The United Kingdom will need more care workers, but a new report says a shortage in the care workforce looms as young people shun care jobs.

The report (Sector insights: skills and performance challenges in the health and social care sector) was released by UK Commission for Employment and Skills (UKCES) last May 28.

There are about 1.5 million care workers across UK as of the moment, but UKCES said increasing demand will require an additional 500,000 workers by 2022. UKCES said that the expected growth in the care sector’s workforce, which is at 27%, is the biggest in any industry.

The report also said that there is a pressing need for the care industry to hire more young workers as the mean age of care staff today is 50 to 65 years old and many care workers are expected to retire during the following 15 years.

Despite the growing demand, UKCES said the care sector may experience labour shortage because many young people are not interested in pursuing careers in the industry.
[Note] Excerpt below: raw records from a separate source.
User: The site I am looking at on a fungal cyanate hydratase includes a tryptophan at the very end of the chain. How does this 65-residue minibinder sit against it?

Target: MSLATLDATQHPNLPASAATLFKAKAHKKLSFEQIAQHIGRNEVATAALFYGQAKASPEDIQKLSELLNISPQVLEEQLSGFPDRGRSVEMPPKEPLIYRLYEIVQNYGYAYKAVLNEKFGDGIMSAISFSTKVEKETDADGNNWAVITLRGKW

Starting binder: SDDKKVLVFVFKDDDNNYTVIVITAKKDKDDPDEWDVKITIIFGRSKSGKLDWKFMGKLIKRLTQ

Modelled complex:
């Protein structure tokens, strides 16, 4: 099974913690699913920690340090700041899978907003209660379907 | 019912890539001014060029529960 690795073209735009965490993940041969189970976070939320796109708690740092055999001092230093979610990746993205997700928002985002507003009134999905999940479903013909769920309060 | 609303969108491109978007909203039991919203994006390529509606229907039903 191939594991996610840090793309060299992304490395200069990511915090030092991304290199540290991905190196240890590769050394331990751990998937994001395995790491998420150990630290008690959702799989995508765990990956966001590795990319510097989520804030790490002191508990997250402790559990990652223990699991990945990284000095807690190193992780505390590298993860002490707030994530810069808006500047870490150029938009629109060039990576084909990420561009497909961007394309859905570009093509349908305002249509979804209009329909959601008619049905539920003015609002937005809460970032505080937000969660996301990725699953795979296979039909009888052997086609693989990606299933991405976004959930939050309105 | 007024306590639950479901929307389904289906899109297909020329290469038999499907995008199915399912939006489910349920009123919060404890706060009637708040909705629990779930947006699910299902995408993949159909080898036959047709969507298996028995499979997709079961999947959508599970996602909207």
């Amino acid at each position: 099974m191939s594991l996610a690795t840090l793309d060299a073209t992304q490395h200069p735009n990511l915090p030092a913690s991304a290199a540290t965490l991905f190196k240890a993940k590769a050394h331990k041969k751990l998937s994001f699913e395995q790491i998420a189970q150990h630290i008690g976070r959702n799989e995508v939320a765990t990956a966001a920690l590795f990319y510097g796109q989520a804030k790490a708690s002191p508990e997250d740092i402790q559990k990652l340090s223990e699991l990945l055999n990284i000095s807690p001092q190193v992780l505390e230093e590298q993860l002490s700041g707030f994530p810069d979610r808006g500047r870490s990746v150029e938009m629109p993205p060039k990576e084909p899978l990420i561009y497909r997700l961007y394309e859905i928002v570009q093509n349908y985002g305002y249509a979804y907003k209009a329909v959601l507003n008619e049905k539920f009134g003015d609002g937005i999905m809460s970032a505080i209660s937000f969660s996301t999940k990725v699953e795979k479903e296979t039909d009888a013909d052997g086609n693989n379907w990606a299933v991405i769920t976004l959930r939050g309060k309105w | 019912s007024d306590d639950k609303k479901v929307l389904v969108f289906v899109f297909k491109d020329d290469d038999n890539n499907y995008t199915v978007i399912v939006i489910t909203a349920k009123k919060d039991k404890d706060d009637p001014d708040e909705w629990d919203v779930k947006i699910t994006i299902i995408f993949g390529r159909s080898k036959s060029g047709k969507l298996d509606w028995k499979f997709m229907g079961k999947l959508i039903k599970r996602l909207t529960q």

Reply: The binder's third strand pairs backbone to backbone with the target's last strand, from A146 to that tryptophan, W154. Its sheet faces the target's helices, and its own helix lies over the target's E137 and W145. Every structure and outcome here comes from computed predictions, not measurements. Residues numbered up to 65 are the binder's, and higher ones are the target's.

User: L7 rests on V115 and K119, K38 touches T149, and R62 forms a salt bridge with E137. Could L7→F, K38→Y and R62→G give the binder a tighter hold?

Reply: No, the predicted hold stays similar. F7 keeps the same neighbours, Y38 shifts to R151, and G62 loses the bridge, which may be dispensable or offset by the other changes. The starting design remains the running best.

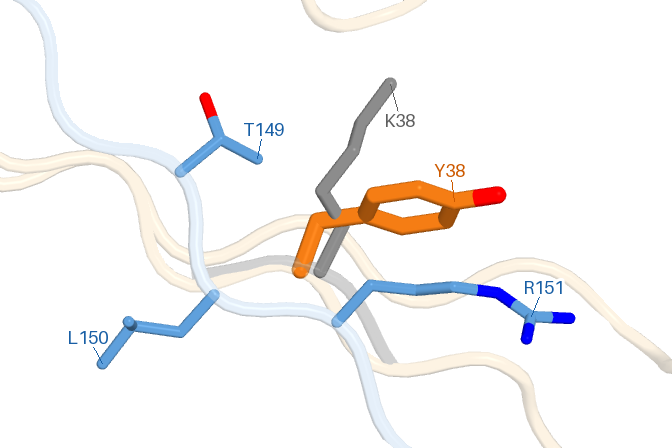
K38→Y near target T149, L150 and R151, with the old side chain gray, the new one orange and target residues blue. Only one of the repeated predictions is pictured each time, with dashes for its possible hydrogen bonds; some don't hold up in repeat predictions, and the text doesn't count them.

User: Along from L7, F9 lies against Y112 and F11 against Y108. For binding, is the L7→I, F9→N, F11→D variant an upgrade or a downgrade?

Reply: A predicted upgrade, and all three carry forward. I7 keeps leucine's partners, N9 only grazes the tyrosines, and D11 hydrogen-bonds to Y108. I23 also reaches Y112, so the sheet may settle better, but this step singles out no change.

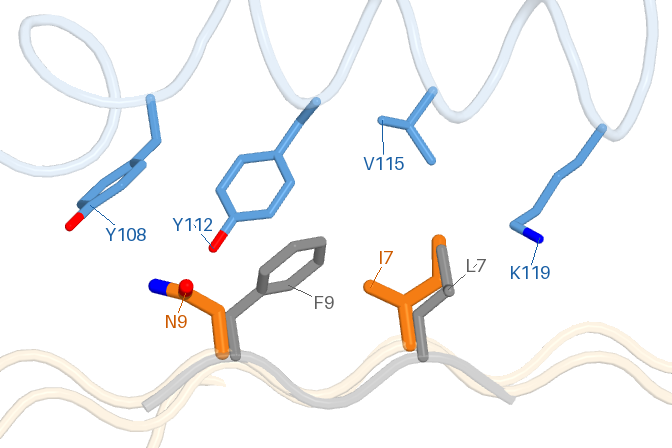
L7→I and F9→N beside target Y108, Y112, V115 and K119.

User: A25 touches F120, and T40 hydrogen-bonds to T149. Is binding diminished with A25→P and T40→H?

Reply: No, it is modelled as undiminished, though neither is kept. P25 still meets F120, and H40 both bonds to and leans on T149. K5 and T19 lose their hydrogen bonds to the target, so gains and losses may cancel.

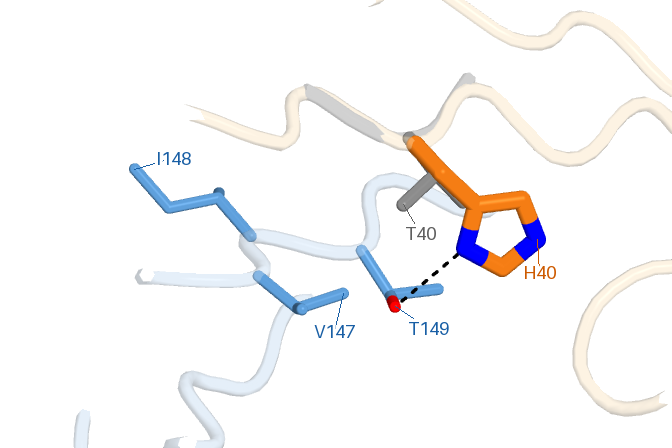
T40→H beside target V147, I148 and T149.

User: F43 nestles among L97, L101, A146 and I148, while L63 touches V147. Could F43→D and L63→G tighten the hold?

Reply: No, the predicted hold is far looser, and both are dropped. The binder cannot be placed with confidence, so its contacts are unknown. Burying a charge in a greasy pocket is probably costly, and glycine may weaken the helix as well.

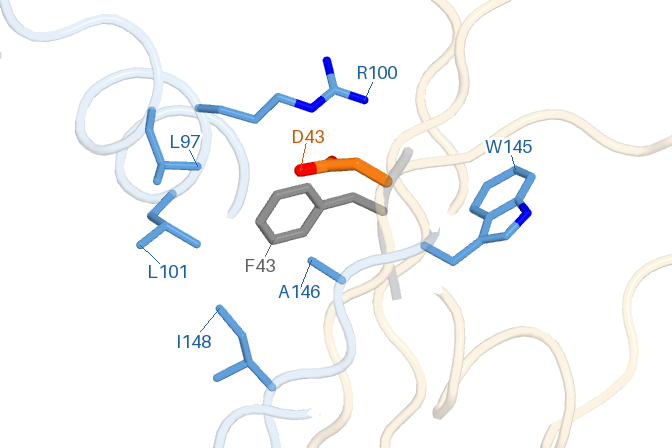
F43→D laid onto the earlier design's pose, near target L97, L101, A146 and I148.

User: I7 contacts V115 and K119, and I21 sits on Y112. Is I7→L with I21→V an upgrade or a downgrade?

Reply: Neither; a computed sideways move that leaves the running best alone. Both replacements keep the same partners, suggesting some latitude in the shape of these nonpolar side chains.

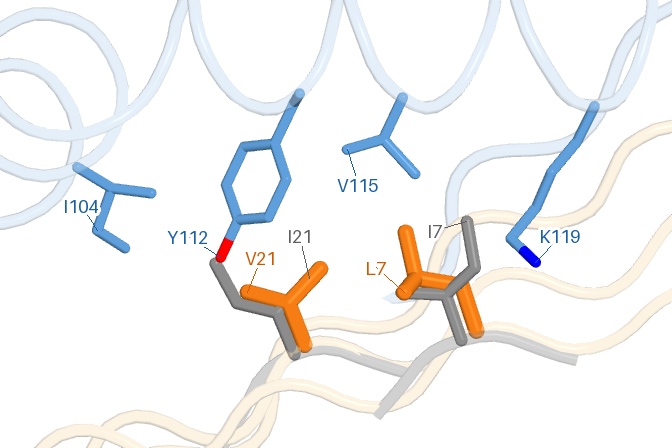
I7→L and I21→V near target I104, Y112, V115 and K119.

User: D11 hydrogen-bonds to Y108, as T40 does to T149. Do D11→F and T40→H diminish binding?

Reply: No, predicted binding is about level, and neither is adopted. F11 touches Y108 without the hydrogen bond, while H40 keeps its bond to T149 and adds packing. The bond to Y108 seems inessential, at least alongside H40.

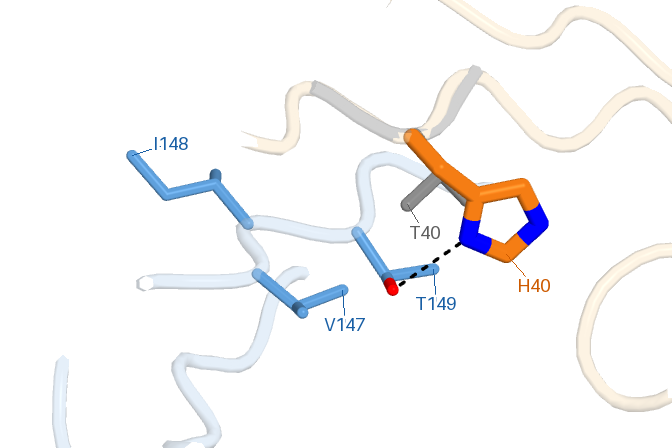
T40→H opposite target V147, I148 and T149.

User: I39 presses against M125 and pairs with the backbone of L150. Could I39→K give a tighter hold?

The report said the career path in the care sector is limited and there is no alternative for staff who do not want to progress to managerial positions. Openings for senior care staff positions for carers who wish to remain in the industry for the long-term are also minimal. Furthermore, young carers are attracted to positions in the NHS because of their perception that the agency provides better pay, benefits and career progression.

UKCES also cited several factors that hinder interest among the youth, including, negative conception of care work, zero-hours contracts, low salary, lesser time to spend with patients, and lack of investment in specialisation training.

To prevent serious staff shortage, UKCES is calling for heightened qualifications for entry level positions, increased opportunities for career advancement in the care sector, and more career flexibility that will permit carers to jump between social care and healthcare positions.